-------- AVAILABLE RECORDS

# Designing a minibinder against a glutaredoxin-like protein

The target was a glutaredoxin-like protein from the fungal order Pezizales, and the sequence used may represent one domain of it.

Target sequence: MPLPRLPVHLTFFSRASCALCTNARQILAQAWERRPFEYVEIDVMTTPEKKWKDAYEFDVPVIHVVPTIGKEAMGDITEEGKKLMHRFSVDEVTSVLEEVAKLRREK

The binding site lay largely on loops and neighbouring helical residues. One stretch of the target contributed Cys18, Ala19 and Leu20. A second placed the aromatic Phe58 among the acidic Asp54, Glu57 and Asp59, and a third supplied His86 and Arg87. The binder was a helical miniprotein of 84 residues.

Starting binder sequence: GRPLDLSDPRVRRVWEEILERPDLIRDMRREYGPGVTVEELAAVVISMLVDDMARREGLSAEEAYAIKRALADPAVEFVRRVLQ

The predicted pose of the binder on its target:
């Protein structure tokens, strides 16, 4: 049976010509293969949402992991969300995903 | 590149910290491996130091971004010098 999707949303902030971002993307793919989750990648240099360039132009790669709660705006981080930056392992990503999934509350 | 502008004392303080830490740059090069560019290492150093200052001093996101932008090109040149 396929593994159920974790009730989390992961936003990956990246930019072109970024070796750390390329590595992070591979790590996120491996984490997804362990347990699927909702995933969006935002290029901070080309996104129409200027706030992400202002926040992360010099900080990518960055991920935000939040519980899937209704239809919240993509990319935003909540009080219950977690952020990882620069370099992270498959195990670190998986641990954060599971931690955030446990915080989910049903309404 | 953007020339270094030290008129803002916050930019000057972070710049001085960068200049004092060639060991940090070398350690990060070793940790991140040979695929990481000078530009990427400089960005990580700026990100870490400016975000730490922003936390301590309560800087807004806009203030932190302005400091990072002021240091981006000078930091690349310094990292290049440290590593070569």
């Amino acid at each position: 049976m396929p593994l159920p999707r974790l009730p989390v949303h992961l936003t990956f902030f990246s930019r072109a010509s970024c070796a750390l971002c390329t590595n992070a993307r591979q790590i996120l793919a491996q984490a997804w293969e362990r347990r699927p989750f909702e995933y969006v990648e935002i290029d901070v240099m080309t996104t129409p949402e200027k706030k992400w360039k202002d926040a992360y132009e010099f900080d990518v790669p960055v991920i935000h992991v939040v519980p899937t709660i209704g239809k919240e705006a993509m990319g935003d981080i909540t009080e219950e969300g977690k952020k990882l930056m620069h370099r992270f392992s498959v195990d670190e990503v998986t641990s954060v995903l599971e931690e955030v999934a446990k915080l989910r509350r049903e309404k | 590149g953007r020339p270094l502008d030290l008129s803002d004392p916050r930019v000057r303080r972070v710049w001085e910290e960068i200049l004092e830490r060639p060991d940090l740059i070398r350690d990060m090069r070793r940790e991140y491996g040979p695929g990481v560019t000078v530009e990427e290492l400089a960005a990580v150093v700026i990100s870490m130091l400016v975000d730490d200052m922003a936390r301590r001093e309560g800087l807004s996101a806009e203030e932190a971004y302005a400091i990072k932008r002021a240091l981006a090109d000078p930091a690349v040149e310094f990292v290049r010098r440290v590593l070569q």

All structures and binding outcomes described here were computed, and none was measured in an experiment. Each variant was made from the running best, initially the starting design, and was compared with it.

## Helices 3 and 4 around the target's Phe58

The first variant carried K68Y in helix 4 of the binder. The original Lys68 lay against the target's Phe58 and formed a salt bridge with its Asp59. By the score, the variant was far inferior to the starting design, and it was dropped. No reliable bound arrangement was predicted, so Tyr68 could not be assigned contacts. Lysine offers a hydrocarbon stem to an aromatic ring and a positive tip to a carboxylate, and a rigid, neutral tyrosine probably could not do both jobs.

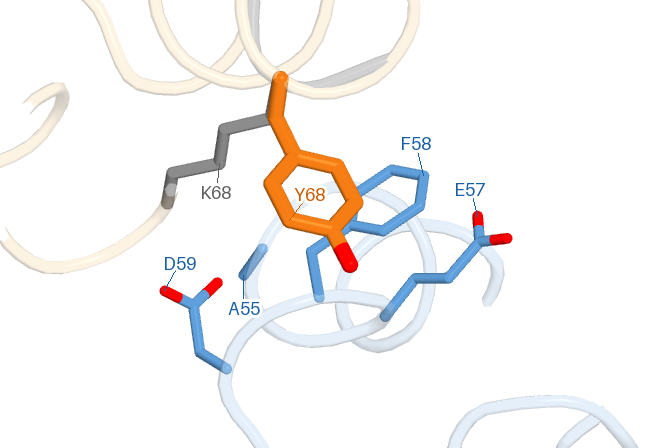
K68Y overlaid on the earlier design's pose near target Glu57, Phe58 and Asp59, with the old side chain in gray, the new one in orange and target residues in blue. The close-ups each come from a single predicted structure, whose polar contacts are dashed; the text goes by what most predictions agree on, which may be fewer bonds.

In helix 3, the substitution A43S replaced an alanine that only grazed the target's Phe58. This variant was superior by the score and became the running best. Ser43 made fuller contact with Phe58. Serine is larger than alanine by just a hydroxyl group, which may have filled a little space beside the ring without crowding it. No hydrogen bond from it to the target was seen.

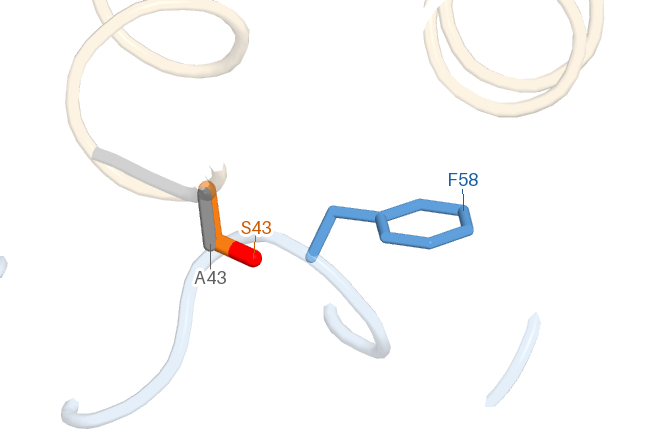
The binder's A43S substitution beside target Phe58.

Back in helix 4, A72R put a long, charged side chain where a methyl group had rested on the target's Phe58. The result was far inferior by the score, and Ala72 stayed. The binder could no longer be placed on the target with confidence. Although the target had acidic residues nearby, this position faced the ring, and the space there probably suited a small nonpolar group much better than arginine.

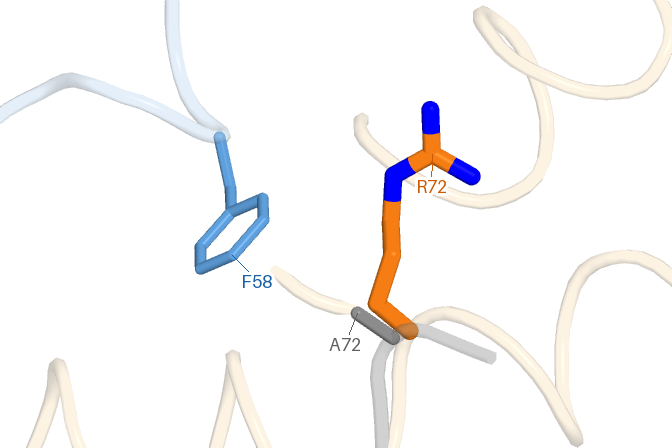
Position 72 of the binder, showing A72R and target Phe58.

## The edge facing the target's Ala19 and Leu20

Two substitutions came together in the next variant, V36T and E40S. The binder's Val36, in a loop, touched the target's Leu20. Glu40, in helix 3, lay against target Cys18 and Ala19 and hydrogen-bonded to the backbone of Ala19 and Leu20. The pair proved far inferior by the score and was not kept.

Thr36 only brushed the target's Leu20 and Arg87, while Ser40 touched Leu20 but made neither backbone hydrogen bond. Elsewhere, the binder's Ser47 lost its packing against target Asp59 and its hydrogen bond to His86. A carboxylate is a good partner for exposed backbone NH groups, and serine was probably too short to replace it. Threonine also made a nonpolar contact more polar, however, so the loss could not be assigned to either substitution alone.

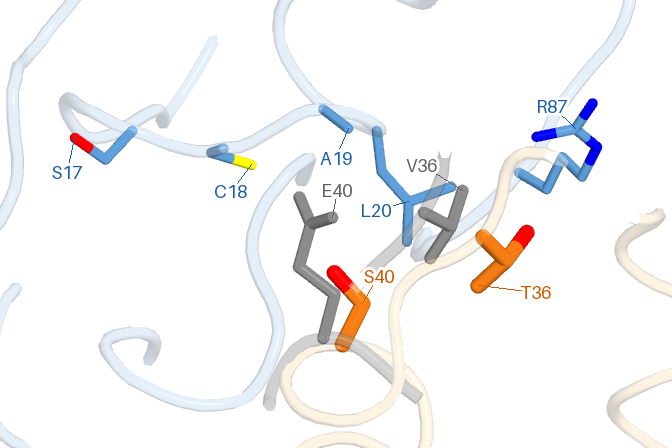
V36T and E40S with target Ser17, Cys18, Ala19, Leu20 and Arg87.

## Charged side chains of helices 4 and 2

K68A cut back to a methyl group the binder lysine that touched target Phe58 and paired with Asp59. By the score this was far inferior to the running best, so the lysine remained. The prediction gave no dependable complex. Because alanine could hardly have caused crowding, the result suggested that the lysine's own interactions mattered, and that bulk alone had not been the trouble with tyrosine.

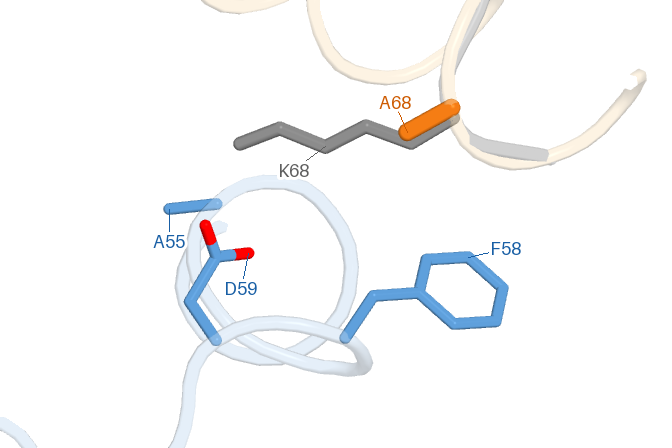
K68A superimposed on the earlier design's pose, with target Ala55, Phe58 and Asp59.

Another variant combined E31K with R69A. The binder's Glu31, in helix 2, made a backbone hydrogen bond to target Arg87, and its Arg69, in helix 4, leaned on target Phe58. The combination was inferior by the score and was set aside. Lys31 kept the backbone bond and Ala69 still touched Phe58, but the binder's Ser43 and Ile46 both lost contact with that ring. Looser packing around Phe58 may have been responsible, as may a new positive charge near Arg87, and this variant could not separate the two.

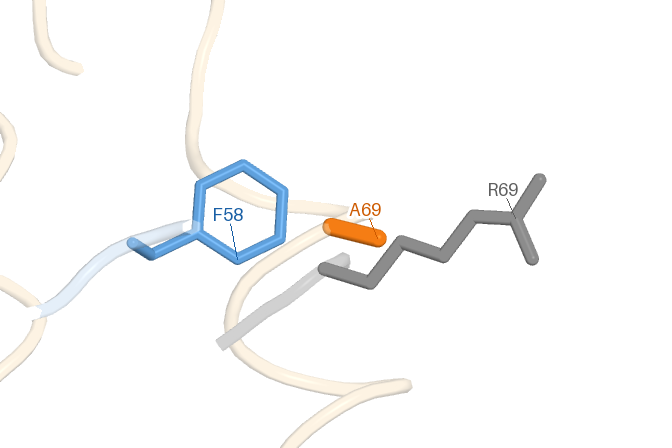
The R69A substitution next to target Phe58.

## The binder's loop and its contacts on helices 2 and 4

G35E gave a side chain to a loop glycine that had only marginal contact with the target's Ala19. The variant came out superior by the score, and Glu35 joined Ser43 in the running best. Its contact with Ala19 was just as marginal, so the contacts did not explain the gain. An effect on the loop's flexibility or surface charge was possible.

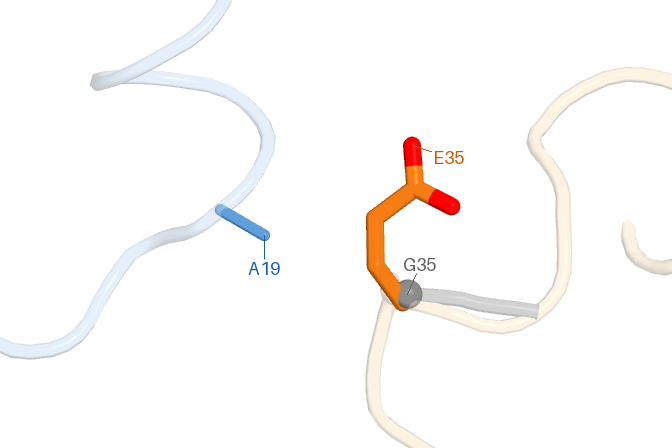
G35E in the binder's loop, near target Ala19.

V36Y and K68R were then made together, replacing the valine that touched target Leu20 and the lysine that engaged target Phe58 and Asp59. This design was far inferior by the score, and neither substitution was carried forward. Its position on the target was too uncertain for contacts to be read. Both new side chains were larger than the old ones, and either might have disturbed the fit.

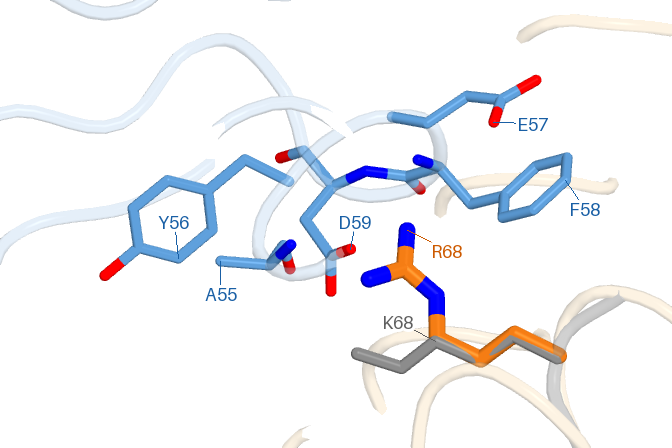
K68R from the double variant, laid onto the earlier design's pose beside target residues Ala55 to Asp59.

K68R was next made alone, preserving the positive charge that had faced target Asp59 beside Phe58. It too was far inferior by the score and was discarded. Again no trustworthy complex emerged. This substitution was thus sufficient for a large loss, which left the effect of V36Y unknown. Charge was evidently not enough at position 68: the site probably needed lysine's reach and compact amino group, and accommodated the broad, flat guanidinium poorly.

----------------

WHAT TO DO:
All of the records should be set down exactly, minus the pictures they hold.

TASK OUTPUT:
# Designing a minibinder against a glutaredoxin-like protein

The target was a glutaredoxin-like protein from the fungal order Pezizales, and the sequence used may represent one domain of it.

Target sequence: MPLPRLPVHLTFFSRASCALCTNARQILAQAWERRPFEYVEIDVMTTPEKKWKDAYEFDVPVIHVVPTIGKEAMGDITEEGKKLMHRFSVDEVTSVLEEVAKLRREK

The binding site lay largely on loops and neighbouring helical residues. One stretch of the target contributed Cys18, Ala19 and Leu20. A second placed the aromatic Phe58 among the acidic Asp54, Glu57 and Asp59, and a third supplied His86 and Arg87. The binder was a helical miniprotein of 84 residues.

Starting binder sequence: GRPLDLSDPRVRRVWEEILERPDLIRDMRREYGPGVTVEELAAVVISMLVDDMARREGLSAEEAYAIKRALADPAVEFVRRVLQ

The predicted pose of the binder on its target:
């Protein structure tokens, strides 16, 4: 049976010509293969949402992991969300995903 | 590149910290491996130091971004010098 999707949303902030971002993307793919989750990648240099360039132009790669709660705006981080930056392992990503999934509350 | 502008004392303080830490740059090069560019290492150093200052001093996101932008090109040149 396929593994159920974790009730989390992961936003990956990246930019072109970024070796750390390329590595992070591979790590996120491996984490997804362990347990699927909702995933969006935002290029901070080309996104129409200027706030992400202002926040992360010099900080990518960055991920935000939040519980899937209704239809919240993509990319935003909540009080219950977690952020990882620069370099992270498959195990670190998986641990954060599971931690955030446990915080989910049903309404 | 953007020339270094030290008129803002916050930019000057972070710049001085960068200049004092060639060991940090070398350690990060070793940790991140040979695929990481000078530009990427400089960005990580700026990100870490400016975000730490922003936390301590309560800087807004806009203030932190302005400091990072002021240091981006000078930091690349310094990292290049440290590593070569």
């Amino acid at each position: 049976m396929p593994l159920p999707r974790l009730p989390v949303h992961l936003t990956f902030f990246s930019r072109a010509s970024c070796a750390l971002c390329t590595n992070a993307r591979q790590i996120l793919a491996q984490a997804w293969e362990r347990r699927p989750f909702e995933y969006v990648e935002i290029d901070v240099m080309t996104t129409p949402e200027k706030k992400w360039k202002d926040a992360y132009e010099f900080d990518v790669p960055v991920i935000h992991v939040v519980p899937t709660i209704g239809k919240e705006a993509m990319g935003d981080i909540t009080e219950e969300g977690k952020k990882l930056m620069h370099r992270f392992s498959v195990d670190e990503v998986t641990s954060v995903l599971e931690e955030v999934a446990k915080l989910r509350r049903e309404k | 590149g953007r020339p270094l502008d030290l008129s803002d004392p916050r930019v000057r303080r972070v710049w001085e910290e960068i200049l004092e830490r060639p060991d940090l740059i070398r350690d990060m090069r070793r940790e991140y491996g040979p695929g990481v560019t000078v530009e990427e290492l400089a960005a990580v150093v700026i990100s870490m130091l400016v975000d730490d200052m922003a936390r301590r001093e309560g800087l807004s996101a806009e203030e932190a971004y302005a400091i990072k932008r002021a240091l981006a090109d000078p930091a690349v040149e310094f990292v290049r010098r440290v590593l070569q």

All structures and binding outcomes described here were computed, and none was measured in an experiment. Each variant was made from the running best, initially the starting design, and was compared with it.

## Helices 3 and 4 around the target's Phe58

The first variant carried K68Y in helix 4 of the binder. The original Lys68 lay against the target's Phe58 and formed a salt bridge with its Asp59. By the score, the variant was far inferior to the starting design, and it was dropped. No reliable bound arrangement was predicted, so Tyr68 could not be assigned contacts. Lysine offers a hydrocarbon stem to an aromatic ring and a positive tip to a carboxylate, and a rigid, neutral tyrosine probably could not do both jobs.

K68Y overlaid on the earlier design's pose near target Glu57, Phe58 and Asp59, with the old side chain in gray, the new one in orange and target residues in blue. The close-ups each come from a single predicted structure, whose polar contacts are dashed; the text goes by what most predictions agree on, which may be fewer bonds.

In helix 3, the substitution A43S replaced an alanine that only grazed the target's Phe58. This variant was superior by the score and became the running best. Ser43 made fuller contact with Phe58. Serine is larger than alanine by just a hydroxyl group, which may have filled a little space beside the ring without crowding it. No hydrogen bond from it to the target was seen.

The binder's A43S substitution beside target Phe58.

Back in helix 4, A72R put a long, charged side chain where a methyl group had rested on the target's Phe58. The result was far inferior by the score, and Ala72 stayed. The binder could no longer be placed on the target with confidence. Although the target had acidic residues nearby, this position faced the ring, and the space there probably suited a small nonpolar group much better than arginine.

Position 72 of the binder, showing A72R and target Phe58.

## The edge facing the target's Ala19 and Leu20

Two substitutions came together in the next variant, V36T and E40S. The binder's Val36, in a loop, touched the target's Leu20. Glu40, in helix 3, lay against target Cys18 and Ala19 and hydrogen-bonded to the backbone of Ala19 and Leu20. The pair proved far inferior by the score and was not kept.

Thr36 only brushed the target's Leu20 and Arg87, while Ser40 touched Leu20 but made neither backbone hydrogen bond. Elsewhere, the binder's Ser47 lost its packing against target Asp59 and its hydrogen bond to His86. A carboxylate is a good partner for exposed backbone NH groups, and serine was probably too short to replace it. Threonine also made a nonpolar contact more polar, however, so the loss could not be assigned to either substitution alone.

V36T and E40S with target Ser17, Cys18, Ala19, Leu20 and Arg87.

## Charged side chains of helices 4 and 2

K68A cut back to a methyl group the binder lysine that touched target Phe58 and paired with Asp59. By the score this was far inferior to the running best, so the lysine remained. The prediction gave no dependable complex. Because alanine could hardly have caused crowding, the result suggested that the lysine's own interactions mattered, and that bulk alone had not been the trouble with tyrosine.

K68A superimposed on the earlier design's pose, with target Ala55, Phe58 and Asp59.

Another variant combined E31K with R69A. The binder's Glu31, in helix 2, made a backbone hydrogen bond to target Arg87, and its Arg69, in helix 4, leaned on target Phe58. The combination was inferior by the score and was set aside. Lys31 kept the backbone bond and Ala69 still touched Phe58, but the binder's Ser43 and Ile46 both lost contact with that ring. Looser packing around Phe58 may have been responsible, as may a new positive charge near Arg87, and this variant could not separate the two.

The R69A substitution next to target Phe58.

## The binder's loop and its contacts on helices 2 and 4

G35E gave a side chain to a loop glycine that had only marginal contact with the target's Ala19. The variant came out superior by the score, and Glu35 joined Ser43 in the running best. Its contact with Ala19 was just as marginal, so the contacts did not explain the gain. An effect on the loop's flexibility or surface charge was possible.

G35E in the binder's loop, near target Ala19.

V36Y and K68R were then made together, replacing the valine that touched target Leu20 and the lysine that engaged target Phe58 and Asp59. This design was far inferior by the score, and neither substitution was carried forward. Its position on the target was too uncertain for contacts to be read. Both new side chains were larger than the old ones, and either might have disturbed the fit.

K68R from the double variant, laid onto the earlier design's pose beside target residues Ala55 to Asp59.

K68R was next made alone, preserving the positive charge that had faced target Asp59 beside Phe58. It too was far inferior by the score and was discarded. Again no trustworthy complex emerged. This substitution was thus sufficient for a large loss, which left the effect of V36Y unknown. Charge was evidently not enough at position 68: the site probably needed lysine's reach and compact amino group, and accommodated the broad, flat guanidinium poorly.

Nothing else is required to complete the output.